[Excerpted data Boundary: Start]
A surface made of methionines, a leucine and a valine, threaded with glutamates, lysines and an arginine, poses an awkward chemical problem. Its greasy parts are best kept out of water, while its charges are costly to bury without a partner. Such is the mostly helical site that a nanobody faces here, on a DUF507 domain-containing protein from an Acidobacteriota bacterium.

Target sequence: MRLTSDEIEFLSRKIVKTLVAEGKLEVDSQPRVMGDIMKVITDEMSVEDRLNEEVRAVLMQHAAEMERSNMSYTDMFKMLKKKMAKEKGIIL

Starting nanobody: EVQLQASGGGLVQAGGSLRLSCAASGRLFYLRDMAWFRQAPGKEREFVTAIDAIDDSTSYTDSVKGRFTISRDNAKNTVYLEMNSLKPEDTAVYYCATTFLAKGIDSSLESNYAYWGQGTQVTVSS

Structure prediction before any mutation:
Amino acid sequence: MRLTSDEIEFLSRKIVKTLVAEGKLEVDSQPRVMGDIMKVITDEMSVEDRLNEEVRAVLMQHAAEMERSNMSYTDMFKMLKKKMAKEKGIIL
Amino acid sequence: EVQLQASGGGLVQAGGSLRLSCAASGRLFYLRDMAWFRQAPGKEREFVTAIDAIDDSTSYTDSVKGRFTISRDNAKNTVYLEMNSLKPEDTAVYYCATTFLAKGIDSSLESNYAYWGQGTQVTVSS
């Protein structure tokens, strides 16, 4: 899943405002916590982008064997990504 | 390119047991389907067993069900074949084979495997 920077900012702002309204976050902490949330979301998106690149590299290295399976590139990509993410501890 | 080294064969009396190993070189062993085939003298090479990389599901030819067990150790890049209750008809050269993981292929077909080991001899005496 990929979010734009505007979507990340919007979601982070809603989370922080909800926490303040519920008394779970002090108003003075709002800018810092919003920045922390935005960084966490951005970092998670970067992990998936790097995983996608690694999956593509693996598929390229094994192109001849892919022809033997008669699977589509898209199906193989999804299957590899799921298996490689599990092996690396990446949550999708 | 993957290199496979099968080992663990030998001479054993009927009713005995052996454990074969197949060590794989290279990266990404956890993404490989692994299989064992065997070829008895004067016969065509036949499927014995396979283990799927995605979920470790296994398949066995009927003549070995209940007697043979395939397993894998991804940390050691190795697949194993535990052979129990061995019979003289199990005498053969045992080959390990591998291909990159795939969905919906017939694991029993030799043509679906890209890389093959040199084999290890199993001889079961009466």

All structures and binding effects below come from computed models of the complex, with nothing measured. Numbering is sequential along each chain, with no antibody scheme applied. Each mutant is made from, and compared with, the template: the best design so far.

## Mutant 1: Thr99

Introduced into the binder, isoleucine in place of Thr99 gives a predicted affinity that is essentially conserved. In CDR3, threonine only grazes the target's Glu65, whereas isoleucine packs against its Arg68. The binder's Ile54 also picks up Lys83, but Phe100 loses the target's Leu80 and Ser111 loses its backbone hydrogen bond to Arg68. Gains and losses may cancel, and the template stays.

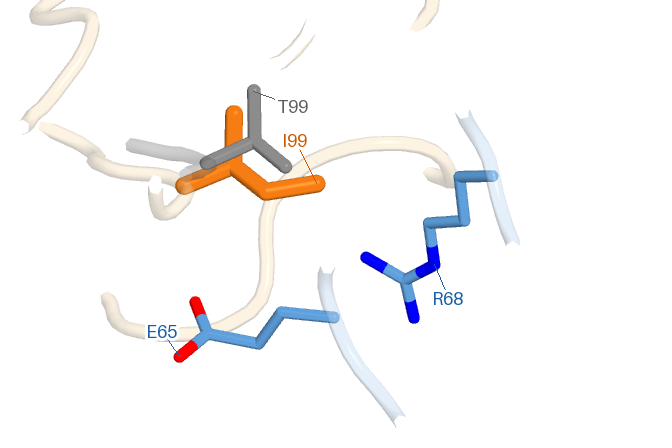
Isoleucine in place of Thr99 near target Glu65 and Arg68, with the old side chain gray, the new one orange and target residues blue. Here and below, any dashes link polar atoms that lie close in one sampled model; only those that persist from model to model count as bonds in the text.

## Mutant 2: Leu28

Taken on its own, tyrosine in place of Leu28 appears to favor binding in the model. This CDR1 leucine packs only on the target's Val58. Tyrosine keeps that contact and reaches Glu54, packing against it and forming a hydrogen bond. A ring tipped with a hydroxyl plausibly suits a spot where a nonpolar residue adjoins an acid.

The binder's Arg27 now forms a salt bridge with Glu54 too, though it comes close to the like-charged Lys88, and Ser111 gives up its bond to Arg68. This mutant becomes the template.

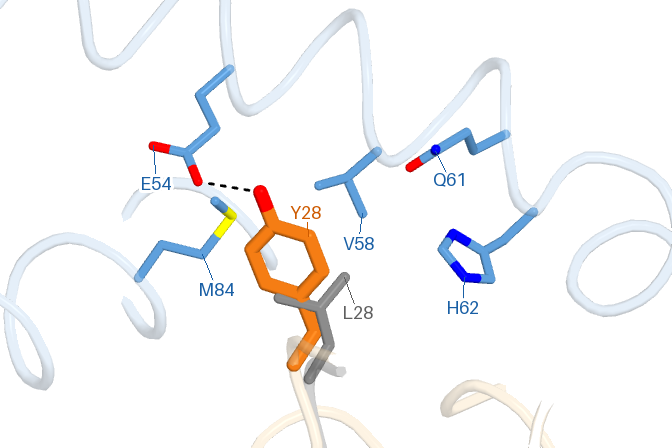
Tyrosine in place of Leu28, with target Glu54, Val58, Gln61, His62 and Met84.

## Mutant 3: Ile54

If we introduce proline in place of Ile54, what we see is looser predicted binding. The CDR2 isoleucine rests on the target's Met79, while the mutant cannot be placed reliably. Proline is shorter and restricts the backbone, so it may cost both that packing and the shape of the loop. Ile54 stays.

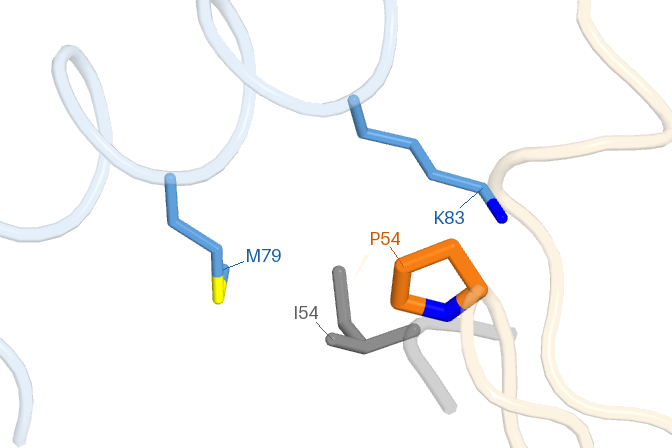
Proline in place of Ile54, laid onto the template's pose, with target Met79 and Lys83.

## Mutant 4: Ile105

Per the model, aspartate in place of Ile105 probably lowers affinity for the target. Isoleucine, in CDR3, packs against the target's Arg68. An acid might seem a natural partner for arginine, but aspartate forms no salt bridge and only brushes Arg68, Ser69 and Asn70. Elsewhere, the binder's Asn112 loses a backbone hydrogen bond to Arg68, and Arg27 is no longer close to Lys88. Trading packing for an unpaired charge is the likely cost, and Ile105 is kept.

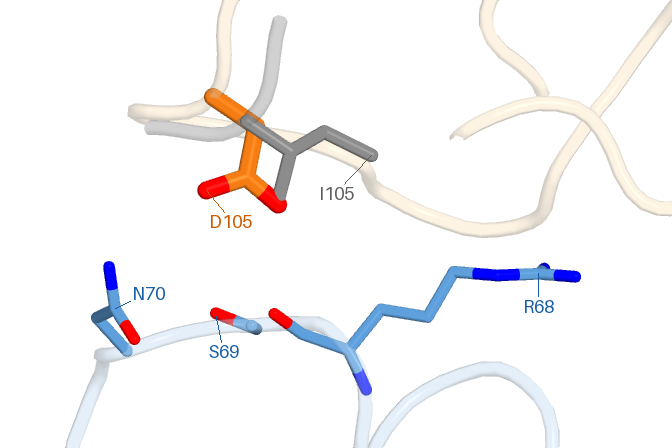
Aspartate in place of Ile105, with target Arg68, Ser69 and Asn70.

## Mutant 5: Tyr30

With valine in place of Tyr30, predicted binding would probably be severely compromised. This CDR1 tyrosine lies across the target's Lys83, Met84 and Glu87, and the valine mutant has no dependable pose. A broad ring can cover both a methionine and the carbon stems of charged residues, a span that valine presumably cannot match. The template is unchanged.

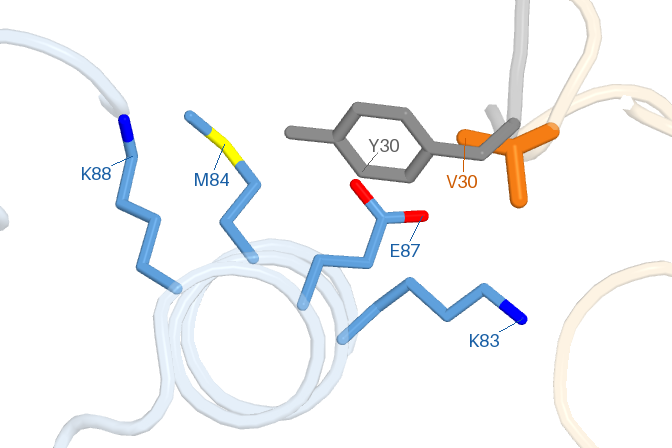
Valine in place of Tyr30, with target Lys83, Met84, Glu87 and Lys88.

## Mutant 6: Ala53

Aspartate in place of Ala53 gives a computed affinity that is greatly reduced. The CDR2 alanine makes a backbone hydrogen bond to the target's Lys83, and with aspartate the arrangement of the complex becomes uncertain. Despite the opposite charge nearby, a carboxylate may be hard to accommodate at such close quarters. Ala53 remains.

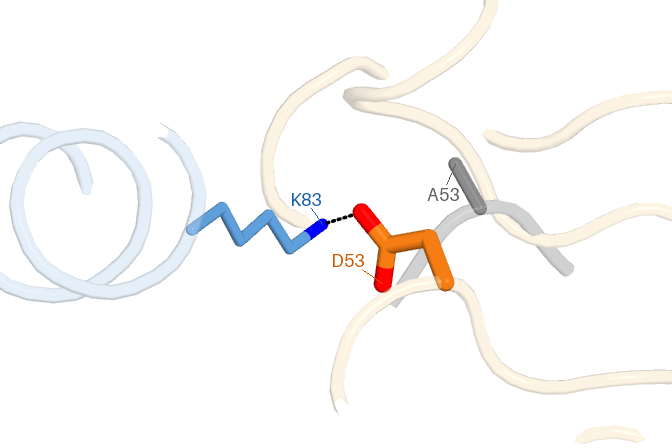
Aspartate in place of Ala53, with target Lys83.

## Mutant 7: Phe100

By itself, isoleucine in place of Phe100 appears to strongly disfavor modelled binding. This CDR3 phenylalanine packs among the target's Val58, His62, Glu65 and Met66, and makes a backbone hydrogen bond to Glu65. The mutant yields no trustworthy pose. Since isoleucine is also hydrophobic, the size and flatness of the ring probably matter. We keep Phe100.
[Excerpted data Boundary: End]
◆ Exercise prompt
Could you output all of the records exactly, without their pictures?

◆ Expected output
A surface made of methionines, a leucine and a valine, threaded with glutamates, lysines and an arginine, poses an awkward chemical problem. Its greasy parts are best kept out of water, while its charges are costly to bury without a partner. Such is the mostly helical site that a nanobody faces here, on a DUF507 domain-containing protein from an Acidobacteriota bacterium.

Target sequence: MRLTSDEIEFLSRKIVKTLVAEGKLEVDSQPRVMGDIMKVITDEMSVEDRLNEEVRAVLMQHAAEMERSNMSYTDMFKMLKKKMAKEKGIIL

Starting nanobody: EVQLQASGGGLVQAGGSLRLSCAASGRLFYLRDMAWFRQAPGKEREFVTAIDAIDDSTSYTDSVKGRFTISRDNAKNTVYLEMNSLKPEDTAVYYCATTFLAKGIDSSLESNYAYWGQGTQVTVSS

Structure prediction before any mutation:
Amino acid sequence: MRLTSDEIEFLSRKIVKTLVAEGKLEVDSQPRVMGDIMKVITDEMSVEDRLNEEVRAVLMQHAAEMERSNMSYTDMFKMLKKKMAKEKGIIL
Amino acid sequence: EVQLQASGGGLVQAGGSLRLSCAASGRLFYLRDMAWFRQAPGKEREFVTAIDAIDDSTSYTDSVKGRFTISRDNAKNTVYLEMNSLKPEDTAVYYCATTFLAKGIDSSLESNYAYWGQGTQVTVSS
């Protein structure tokens, strides 16, 4: 899943405002916590982008064997990504 | 390119047991389907067993069900074949084979495997 920077900012702002309204976050902490949330979301998106690149590299290295399976590139990509993410501890 | 080294064969009396190993070189062993085939003298090479990389599901030819067990150790890049209750008809050269993981292929077909080991001899005496 990929979010734009505007979507990340919007979601982070809603989370922080909800926490303040519920008394779970002090108003003075709002800018810092919003920045922390935005960084966490951005970092998670970067992990998936790097995983996608690694999956593509693996598929390229094994192109001849892919022809033997008669699977589509898209199906193989999804299957590899799921298996490689599990092996690396990446949550999708 | 993957290199496979099968080992663990030998001479054993009927009713005995052996454990074969197949060590794989290279990266990404956890993404490989692994299989064992065997070829008895004067016969065509036949499927014995396979283990799927995605979920470790296994398949066995009927003549070995209940007697043979395939397993894998991804940390050691190795697949194993535990052979129990061995019979003289199990005498053969045992080959390990591998291909990159795939969905919906017939694991029993030799043509679906890209890389093959040199084999290890199993001889079961009466």

All structures and binding effects below come from computed models of the complex, with nothing measured. Numbering is sequential along each chain, with no antibody scheme applied. Each mutant is made from, and compared with, the template: the best design so far.

## Mutant 1: Thr99

Introduced into the binder, isoleucine in place of Thr99 gives a predicted affinity that is essentially conserved. In CDR3, threonine only grazes the target's Glu65, whereas isoleucine packs against its Arg68. The binder's Ile54 also picks up Lys83, but Phe100 loses the target's Leu80 and Ser111 loses its backbone hydrogen bond to Arg68. Gains and losses may cancel, and the template stays.

Isoleucine in place of Thr99 near target Glu65 and Arg68, with the old side chain gray, the new one orange and target residues blue. Here and below, any dashes link polar atoms that lie close in one sampled model; only those that persist from model to model count as bonds in the text.

## Mutant 2: Leu28

Taken on its own, tyrosine in place of Leu28 appears to favor binding in the model. This CDR1 leucine packs only on the target's Val58. Tyrosine keeps that contact and reaches Glu54, packing against it and forming a hydrogen bond. A ring tipped with a hydroxyl plausibly suits a spot where a nonpolar residue adjoins an acid.

The binder's Arg27 now forms a salt bridge with Glu54 too, though it comes close to the like-charged Lys88, and Ser111 gives up its bond to Arg68. This mutant becomes the template.

Tyrosine in place of Leu28, with target Glu54, Val58, Gln61, His62 and Met84.

## Mutant 3: Ile54

If we introduce proline in place of Ile54, what we see is looser predicted binding. The CDR2 isoleucine rests on the target's Met79, while the mutant cannot be placed reliably. Proline is shorter and restricts the backbone, so it may cost both that packing and the shape of the loop. Ile54 stays.

Proline in place of Ile54, laid onto the template's pose, with target Met79 and Lys83.

## Mutant 4: Ile105

Per the model, aspartate in place of Ile105 probably lowers affinity for the target. Isoleucine, in CDR3, packs against the target's Arg68. An acid might seem a natural partner for arginine, but aspartate forms no salt bridge and only brushes Arg68, Ser69 and Asn70. Elsewhere, the binder's Asn112 loses a backbone hydrogen bond to Arg68, and Arg27 is no longer close to Lys88. Trading packing for an unpaired charge is the likely cost, and Ile105 is kept.

Aspartate in place of Ile105, with target Arg68, Ser69 and Asn70.

## Mutant 5: Tyr30

With valine in place of Tyr30, predicted binding would probably be severely compromised. This CDR1 tyrosine lies across the target's Lys83, Met84 and Glu87, and the valine mutant has no dependable pose. A broad ring can cover both a methionine and the carbon stems of charged residues, a span that valine presumably cannot match. The template is unchanged.

Valine in place of Tyr30, with target Lys83, Met84, Glu87 and Lys88.

## Mutant 6: Ala53

Aspartate in place of Ala53 gives a computed affinity that is greatly reduced. The CDR2 alanine makes a backbone hydrogen bond to the target's Lys83, and with aspartate the arrangement of the complex becomes uncertain. Despite the opposite charge nearby, a carboxylate may be hard to accommodate at such close quarters. Ala53 remains.

Aspartate in place of Ala53, with target Lys83.

## Mutant 7: Phe100

By itself, isoleucine in place of Phe100 appears to strongly disfavor modelled binding. This CDR3 phenylalanine packs among the target's Val58, His62, Glu65 and Met66, and makes a backbone hydrogen bond to Glu65. The mutant yields no trustworthy pose. Since isoleucine is also hydrophobic, the size and flatness of the ring probably matter. We keep Phe100.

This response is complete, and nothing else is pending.